Viele ihrer Vorgänger kamen ähnlich unbedarft ins Amt. Dann kam die erste Klimakonferenz. Wer das Gespür dafür hat, der entdeckt hinter dem Wahnsinn multilateraler Verhandlungen, in dem einzelne Sätze über Kapitulation oder Durchbruch im Kampf gegen die Erderwärmung entscheiden können, so etwas wie eine kollektive Leidenschaft für eine bessere Welt. Schon so mancher deutsche Fachminister kam als zuständiges Regierungsmitglied an und reiste als Umweltminister wieder ab: Sigmar Gabriel ging es 2005 so, Norbert Röttgen 2009 auch, und selbst die Kanzlerin und ehemalige Umweltministerin Angela Merkel erfasste Mitte der 90er das Fieber internationaler Klimapolitik.

Reisestrapazen fordern ihren Tribut

Hendricks, 2014, kann sich nur kurz darauf einlassen. Nach wenigen Stunden auf der Konferenz fordern die Strapazen der Reise Tribut, Hendricks muss einen Tag Pause machen. Bis dahin aber ist sie schon überschüttet worden mit Lob und Bestärkungen. "Deutschland ist ohne Zweifel ein Weltführer im Klimaschutz", lobt Mexikos Umweltminister Juan José Guerra Abud. UN-Generalsekretär Ban Ki-Moon erwähnt in seiner Eröffnungsrede das deutsche Klimapaket. Großbritanniens Klimaminister Ed Davey kürt Berlin zu einem der wichtigsten Verbündeten im Kampf gegen die Erderwärmung. Das wenigste davon hat Hendricks mit gesät. Aber sie erntet es gern. Ihre eigene Saat muss sie erst noch ausbringen - wenn sie es denn will.

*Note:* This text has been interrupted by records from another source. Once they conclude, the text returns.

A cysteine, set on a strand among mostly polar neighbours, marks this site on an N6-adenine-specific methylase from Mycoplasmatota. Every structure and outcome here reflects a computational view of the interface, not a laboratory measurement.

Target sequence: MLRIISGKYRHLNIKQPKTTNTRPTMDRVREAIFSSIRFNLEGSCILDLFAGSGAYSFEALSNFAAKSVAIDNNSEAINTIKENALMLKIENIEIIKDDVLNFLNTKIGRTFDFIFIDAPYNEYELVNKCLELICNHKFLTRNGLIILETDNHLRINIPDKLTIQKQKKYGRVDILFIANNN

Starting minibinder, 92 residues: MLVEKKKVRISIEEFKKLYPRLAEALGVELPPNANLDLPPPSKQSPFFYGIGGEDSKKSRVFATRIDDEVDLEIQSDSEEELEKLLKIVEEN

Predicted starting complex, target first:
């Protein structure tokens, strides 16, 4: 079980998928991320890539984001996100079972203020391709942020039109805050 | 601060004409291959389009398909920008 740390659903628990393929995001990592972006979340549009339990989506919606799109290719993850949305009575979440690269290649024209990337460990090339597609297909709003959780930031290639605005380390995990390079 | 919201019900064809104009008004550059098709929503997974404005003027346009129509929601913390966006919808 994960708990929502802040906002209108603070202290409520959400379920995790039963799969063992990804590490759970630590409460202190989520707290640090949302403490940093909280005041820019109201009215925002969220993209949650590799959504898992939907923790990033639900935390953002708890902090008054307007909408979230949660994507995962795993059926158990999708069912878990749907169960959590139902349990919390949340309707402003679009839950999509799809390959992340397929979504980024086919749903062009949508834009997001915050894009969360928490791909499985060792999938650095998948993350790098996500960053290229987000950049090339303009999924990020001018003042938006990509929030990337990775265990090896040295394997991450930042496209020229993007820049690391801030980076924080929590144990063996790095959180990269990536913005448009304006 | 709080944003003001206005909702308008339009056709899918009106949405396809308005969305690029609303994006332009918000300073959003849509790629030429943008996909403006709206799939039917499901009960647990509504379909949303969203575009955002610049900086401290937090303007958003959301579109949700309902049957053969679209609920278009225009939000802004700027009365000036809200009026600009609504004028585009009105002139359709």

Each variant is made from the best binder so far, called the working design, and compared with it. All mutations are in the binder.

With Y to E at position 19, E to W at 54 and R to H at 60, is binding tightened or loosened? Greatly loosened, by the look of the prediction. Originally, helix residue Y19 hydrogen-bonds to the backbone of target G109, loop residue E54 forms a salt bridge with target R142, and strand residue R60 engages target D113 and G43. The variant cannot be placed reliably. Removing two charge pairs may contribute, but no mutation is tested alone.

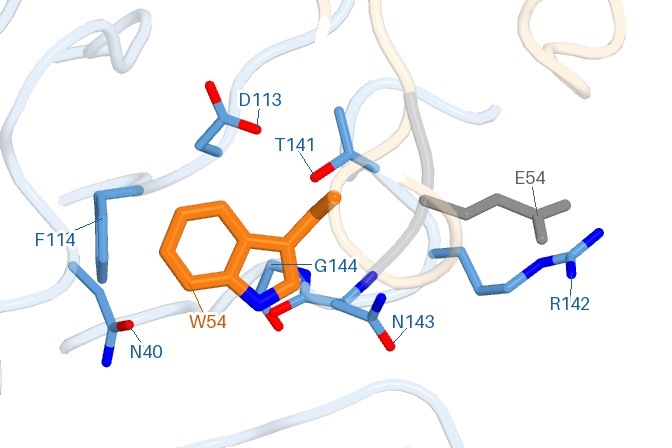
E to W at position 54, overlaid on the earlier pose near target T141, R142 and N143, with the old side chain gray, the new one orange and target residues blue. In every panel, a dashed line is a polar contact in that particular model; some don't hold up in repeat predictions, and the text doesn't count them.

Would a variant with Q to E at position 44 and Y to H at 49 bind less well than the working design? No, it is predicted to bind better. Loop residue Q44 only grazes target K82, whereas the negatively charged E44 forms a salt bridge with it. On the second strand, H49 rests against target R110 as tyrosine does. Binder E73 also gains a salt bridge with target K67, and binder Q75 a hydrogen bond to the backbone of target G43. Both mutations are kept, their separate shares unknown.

Am Freitagabend wollte Barbara Hendricks Germany wieder abreisen, pünktlich zum Wochenende. Die Verhandlungen sind zu dem Zeitpunkt noch nicht einmal abgeschlossen. Zumindest aber ihre Rede hat sie noch halten können. Sie mahnt, wie jeder ihrer Vorgänger, zum Kampf gegen die Erderwärmung, dann schließt sie mit einem Nachmittag in New York. "Die Demonstranten dort haben gesagt: Act now, not tomorrow", verliest sie in holprigem Englisch. "Lasst uns genau das machen." Gelernt ist gelernt.